Saturday, May 24, 2014

Death of a friend - Ruth's story

This was written on August 29, 2010 on Helium. Helium is closing down but the story is still important to me so I am re-posting it here. All 300 of my articles on Helium will disappear at the end of the year and like this one, there are many I want to save. 

Ruth's story

The tubes and the heart monitor had become part of the background. The constant beeping, annoying at first, now seemed to offer comfort and hope. I watched her from the doorway, too young to be allowed in the room.

The fifteen-year-old girl on the bed was often asleep when I came to visit.
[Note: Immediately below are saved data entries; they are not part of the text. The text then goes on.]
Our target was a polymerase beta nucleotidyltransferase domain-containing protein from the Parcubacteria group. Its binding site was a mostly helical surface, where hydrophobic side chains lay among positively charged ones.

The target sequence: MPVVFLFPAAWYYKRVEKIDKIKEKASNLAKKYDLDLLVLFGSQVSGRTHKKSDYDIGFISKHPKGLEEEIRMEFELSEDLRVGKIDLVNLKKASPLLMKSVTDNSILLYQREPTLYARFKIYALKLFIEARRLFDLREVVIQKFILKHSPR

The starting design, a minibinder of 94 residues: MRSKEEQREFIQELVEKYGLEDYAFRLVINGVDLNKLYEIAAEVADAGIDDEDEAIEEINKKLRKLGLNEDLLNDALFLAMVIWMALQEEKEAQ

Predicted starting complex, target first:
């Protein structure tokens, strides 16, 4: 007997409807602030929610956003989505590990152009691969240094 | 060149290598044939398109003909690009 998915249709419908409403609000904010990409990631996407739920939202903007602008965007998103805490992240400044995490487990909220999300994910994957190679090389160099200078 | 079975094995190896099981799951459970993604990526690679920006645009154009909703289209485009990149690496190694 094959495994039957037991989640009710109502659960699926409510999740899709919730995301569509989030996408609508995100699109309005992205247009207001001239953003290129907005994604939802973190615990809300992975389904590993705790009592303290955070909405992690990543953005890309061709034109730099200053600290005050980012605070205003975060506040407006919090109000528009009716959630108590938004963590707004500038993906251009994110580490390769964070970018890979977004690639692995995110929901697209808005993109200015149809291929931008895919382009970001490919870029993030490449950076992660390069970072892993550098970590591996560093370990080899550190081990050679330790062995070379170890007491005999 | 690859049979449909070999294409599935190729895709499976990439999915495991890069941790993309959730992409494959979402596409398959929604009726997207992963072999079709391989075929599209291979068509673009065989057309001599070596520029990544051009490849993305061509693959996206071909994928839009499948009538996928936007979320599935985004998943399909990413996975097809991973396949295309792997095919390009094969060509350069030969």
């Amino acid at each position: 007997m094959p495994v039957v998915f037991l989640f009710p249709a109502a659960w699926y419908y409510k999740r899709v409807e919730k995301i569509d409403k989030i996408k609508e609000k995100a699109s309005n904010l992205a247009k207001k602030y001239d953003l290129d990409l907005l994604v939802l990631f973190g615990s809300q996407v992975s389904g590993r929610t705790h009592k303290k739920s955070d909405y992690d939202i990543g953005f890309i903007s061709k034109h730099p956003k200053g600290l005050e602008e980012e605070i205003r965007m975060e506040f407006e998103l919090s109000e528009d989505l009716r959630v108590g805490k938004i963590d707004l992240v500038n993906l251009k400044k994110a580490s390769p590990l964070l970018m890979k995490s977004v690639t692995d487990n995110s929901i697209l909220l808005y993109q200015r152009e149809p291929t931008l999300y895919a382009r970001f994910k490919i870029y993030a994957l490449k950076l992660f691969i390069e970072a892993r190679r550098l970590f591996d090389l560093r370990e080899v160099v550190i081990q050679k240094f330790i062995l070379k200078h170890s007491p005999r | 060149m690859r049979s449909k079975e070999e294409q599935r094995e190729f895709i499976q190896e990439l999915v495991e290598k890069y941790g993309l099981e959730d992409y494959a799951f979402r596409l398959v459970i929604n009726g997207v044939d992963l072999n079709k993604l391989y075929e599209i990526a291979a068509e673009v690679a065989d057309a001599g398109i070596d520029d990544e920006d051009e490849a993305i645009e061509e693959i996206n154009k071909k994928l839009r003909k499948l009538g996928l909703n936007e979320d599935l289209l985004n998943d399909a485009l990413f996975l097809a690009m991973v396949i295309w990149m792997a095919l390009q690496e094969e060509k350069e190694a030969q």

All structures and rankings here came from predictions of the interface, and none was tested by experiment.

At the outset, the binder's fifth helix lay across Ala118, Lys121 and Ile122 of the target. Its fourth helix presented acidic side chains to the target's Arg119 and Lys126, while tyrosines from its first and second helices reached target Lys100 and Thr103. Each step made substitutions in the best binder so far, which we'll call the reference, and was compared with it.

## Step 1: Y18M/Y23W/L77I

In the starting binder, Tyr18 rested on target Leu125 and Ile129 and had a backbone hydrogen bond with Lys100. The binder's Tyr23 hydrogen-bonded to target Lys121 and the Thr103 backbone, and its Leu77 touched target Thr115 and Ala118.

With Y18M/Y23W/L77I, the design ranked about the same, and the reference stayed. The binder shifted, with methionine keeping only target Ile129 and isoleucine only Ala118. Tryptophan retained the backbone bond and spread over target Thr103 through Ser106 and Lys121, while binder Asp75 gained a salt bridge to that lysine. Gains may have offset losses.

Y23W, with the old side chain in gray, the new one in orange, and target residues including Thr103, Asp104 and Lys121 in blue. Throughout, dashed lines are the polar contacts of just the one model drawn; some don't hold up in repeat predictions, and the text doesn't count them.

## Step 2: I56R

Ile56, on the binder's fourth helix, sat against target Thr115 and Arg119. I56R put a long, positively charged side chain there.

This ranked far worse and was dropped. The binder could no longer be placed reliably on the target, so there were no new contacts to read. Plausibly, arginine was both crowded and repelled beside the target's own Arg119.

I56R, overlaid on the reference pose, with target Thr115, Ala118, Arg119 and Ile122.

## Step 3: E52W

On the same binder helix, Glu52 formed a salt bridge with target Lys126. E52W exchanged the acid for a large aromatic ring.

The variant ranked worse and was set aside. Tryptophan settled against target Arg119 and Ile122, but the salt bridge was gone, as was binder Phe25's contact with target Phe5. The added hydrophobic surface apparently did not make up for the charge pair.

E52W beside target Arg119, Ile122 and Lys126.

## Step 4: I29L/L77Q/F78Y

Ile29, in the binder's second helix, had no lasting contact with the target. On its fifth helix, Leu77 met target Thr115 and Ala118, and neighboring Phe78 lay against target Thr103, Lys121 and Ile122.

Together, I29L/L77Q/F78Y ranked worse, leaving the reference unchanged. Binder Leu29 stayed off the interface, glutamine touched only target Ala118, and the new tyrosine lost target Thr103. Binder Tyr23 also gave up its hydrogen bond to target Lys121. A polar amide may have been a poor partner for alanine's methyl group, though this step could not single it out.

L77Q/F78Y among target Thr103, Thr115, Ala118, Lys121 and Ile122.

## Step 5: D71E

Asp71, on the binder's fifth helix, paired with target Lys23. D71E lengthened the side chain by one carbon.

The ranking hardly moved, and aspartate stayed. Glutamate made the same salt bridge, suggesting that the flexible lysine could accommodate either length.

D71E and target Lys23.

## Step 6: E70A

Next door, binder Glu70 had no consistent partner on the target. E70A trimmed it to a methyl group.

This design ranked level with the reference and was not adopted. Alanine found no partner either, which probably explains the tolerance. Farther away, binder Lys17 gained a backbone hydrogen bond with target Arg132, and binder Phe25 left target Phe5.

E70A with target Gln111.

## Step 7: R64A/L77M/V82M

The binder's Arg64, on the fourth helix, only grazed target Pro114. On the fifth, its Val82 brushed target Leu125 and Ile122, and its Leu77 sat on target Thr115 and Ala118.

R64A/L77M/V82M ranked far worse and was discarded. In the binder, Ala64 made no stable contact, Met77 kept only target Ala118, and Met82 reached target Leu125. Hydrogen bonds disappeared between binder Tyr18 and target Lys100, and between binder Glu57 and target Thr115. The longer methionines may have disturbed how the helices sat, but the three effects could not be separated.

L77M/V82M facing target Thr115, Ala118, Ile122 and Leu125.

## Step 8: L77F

I would call her name softly when I arrived. “Ruthie”, I said quietly, “Are you awake?” Sometimes her mom would be there and gently touch a spot on her shoulder that was not wrapped in bandages.

The smile that erupted when she saw me standing in the doorway was contagious. “Hi”, she would say cheerfully, “I just had the best dream”. Not believing that anything bad could come from this I said, “Tell me about it”.

“We were little. We had those old-fashioned clippers and were playing barber in the empty house next to mine. We cut off all of Jackpot’s hair”.

Laughter erupted from the doorway. “That wasn’t a dream, that was a memory”, I said. I watched her on the bed, seeing her eyes crinkle in laughter. Loving her as much as I did, I did not see the bandages or the parts of burned skin that were visible. What I saw was the curly brown hair, sometimes wispy around her face. I saw dark brown eyes that viewed the world with wonder. I remembered the two little girls, one light and one dark, cheerfully cutting the hair of the 6-yr-old boy. We had been in so much trouble.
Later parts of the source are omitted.